John sentit une tension dans l'air, une énergie qu'il ne pouvait pas comprendre. Il n'avait pas les réponses qu'il espérait, mais il savait qu'il devait continuer à chercher. Il avait l'impression que quelque chose d'important se cachait derrière cette tragédie, quelque chose qui allait bien au-delà de ce qu'il connaissait.
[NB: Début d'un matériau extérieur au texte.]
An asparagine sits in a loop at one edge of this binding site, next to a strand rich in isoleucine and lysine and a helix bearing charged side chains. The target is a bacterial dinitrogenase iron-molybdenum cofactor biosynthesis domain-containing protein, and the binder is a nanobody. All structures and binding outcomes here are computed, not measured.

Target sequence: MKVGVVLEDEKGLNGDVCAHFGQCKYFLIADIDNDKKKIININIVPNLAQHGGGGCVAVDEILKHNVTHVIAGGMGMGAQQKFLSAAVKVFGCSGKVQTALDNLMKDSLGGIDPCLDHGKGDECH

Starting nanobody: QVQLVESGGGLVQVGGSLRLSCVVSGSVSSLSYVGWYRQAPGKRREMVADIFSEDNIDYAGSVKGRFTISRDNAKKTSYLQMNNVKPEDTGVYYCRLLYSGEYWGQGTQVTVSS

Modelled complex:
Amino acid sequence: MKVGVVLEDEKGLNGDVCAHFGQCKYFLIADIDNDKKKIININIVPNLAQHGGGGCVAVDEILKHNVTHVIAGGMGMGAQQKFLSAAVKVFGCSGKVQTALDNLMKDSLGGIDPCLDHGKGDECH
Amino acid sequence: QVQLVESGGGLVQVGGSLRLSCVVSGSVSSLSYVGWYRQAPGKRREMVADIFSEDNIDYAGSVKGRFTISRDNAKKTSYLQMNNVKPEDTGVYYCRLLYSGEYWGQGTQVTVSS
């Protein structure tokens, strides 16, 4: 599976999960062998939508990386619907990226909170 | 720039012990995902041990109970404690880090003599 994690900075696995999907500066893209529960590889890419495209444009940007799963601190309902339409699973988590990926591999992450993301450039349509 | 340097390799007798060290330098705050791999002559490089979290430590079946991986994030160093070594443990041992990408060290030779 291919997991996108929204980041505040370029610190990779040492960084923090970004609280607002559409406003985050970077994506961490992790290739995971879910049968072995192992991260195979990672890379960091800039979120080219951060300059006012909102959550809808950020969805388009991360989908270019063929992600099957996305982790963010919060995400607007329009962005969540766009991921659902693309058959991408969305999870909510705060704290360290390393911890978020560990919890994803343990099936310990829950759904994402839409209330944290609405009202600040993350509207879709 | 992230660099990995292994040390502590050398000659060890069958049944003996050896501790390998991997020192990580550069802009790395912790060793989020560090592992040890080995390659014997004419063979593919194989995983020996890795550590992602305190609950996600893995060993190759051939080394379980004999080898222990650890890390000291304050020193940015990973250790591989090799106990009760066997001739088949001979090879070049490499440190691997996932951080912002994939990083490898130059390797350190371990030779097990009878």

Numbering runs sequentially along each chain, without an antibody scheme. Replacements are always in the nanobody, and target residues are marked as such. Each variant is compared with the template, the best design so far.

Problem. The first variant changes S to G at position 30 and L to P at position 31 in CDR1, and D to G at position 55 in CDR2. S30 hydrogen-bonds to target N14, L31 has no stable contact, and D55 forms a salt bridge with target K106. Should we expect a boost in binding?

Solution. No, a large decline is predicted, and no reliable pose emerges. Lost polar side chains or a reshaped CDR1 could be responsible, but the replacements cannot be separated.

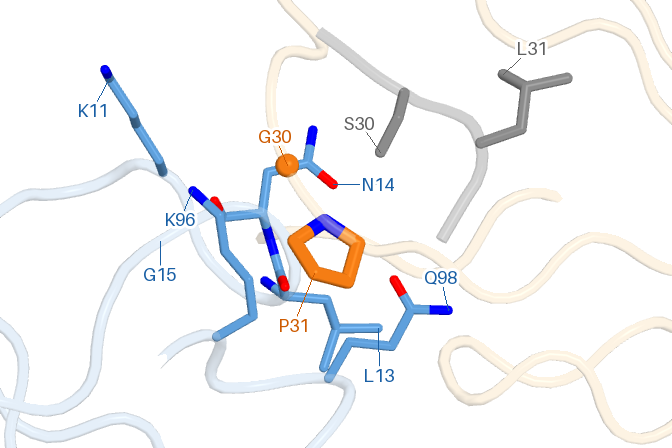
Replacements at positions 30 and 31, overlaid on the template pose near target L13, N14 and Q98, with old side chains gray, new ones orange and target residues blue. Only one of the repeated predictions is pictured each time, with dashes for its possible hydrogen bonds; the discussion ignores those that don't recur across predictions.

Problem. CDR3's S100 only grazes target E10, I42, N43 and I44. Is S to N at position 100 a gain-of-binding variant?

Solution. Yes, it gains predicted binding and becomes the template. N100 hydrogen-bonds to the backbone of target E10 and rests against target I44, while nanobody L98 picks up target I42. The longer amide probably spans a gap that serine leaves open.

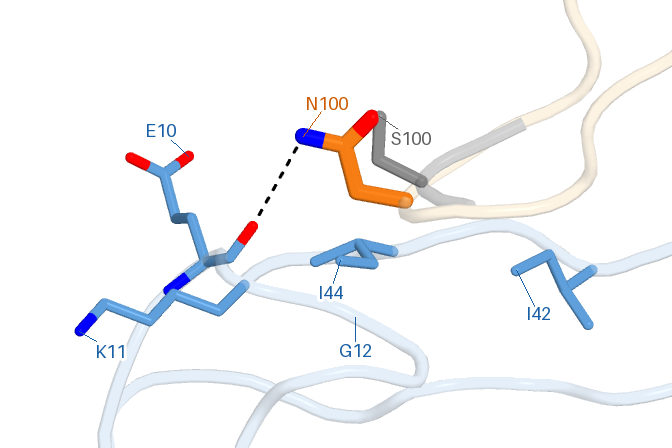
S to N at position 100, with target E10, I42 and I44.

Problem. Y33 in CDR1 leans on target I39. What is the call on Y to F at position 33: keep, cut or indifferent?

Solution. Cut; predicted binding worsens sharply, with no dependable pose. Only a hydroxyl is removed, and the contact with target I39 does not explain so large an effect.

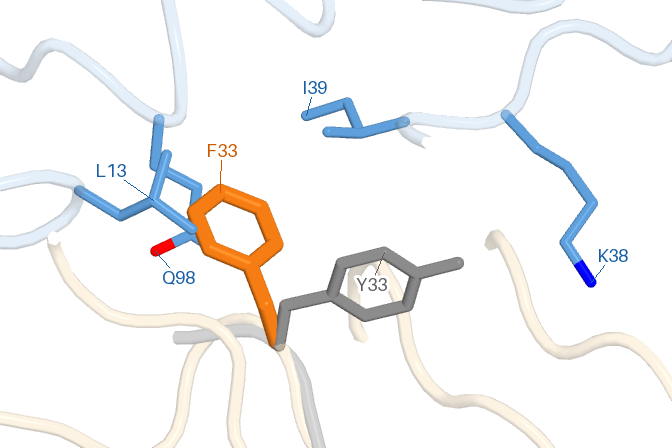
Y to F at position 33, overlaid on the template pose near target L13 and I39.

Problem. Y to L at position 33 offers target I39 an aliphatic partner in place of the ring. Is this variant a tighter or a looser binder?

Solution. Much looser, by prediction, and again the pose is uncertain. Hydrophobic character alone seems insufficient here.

Alors qu'il retournait chez lui plus tard dans la soirée, John ne pouvait s'empêcher de repenser à la femme qu'il avait aperçue à plusieurs reprises depuis l'incendie. Elle avait un visage marquant, des cheveux blonds et un sourire qui semblait dissimuler quelque chose. Il ne savait pas qui elle était, mais elle semblait toujours se trouver là où il y avait des questions sans réponses : d'abord près de l'incendie, puis devant l'hôpital.
Il n'avait pas encore trouvé de raison légitime à sa présence. Elle n'avait pas parlé à la police, ni demandé à voir les Hale, mais elle avait ce comportement qui le mettait mal à l'aise, comme si elle observait tout en silence. Était-elle une journaliste ? Une voisine curieuse ? Ou autre chose ? Il n'en savait rien, mais il avait noté sa description dans son carnet, se promettant de chercher à l'identifier dès qu'il en aurait l'occasion.
John passa en revue les événements récents dans sa tête. Rien ne semblait s'aligner correctement. L'incendie des Hale n'avait pas été accidentel, il en était maintenant certain.
Les rapports des pompiers mentionnaient des accélérants, et la manière dont le feu s'était propagé suggérait une intention criminelle. Mais pourquoi ? Et surtout, pourquoi une famille comme les Hale aurait-elle été ciblée ?
Il se sentait frustré par le manque de réponses. Chaque fois qu'il pensait avancer, une nouvelle question surgissait. Il ne pouvait s'empêcher de se demander si cette femme mystérieuse était liée d'une manière ou d'une autre à tout cela. Peut-être qu'elle avait vu quelque chose, ou peut-être qu'elle savait quelque chose qu'elle ne voulait pas révéler.
De retour chez lui, il s'assit dans son fauteuil, le regard perdu dans le vide. Il savait qu'il y avait plus à cette histoire qu'un simple incendie criminel. Il le sentait dans ses tripes. Mais pour l'instant, il ne pouvait rien prouver. Tout ce qu'il pouvait faire, c'était continuer à poser des questions et espérer que les réponses finiraient par émerger.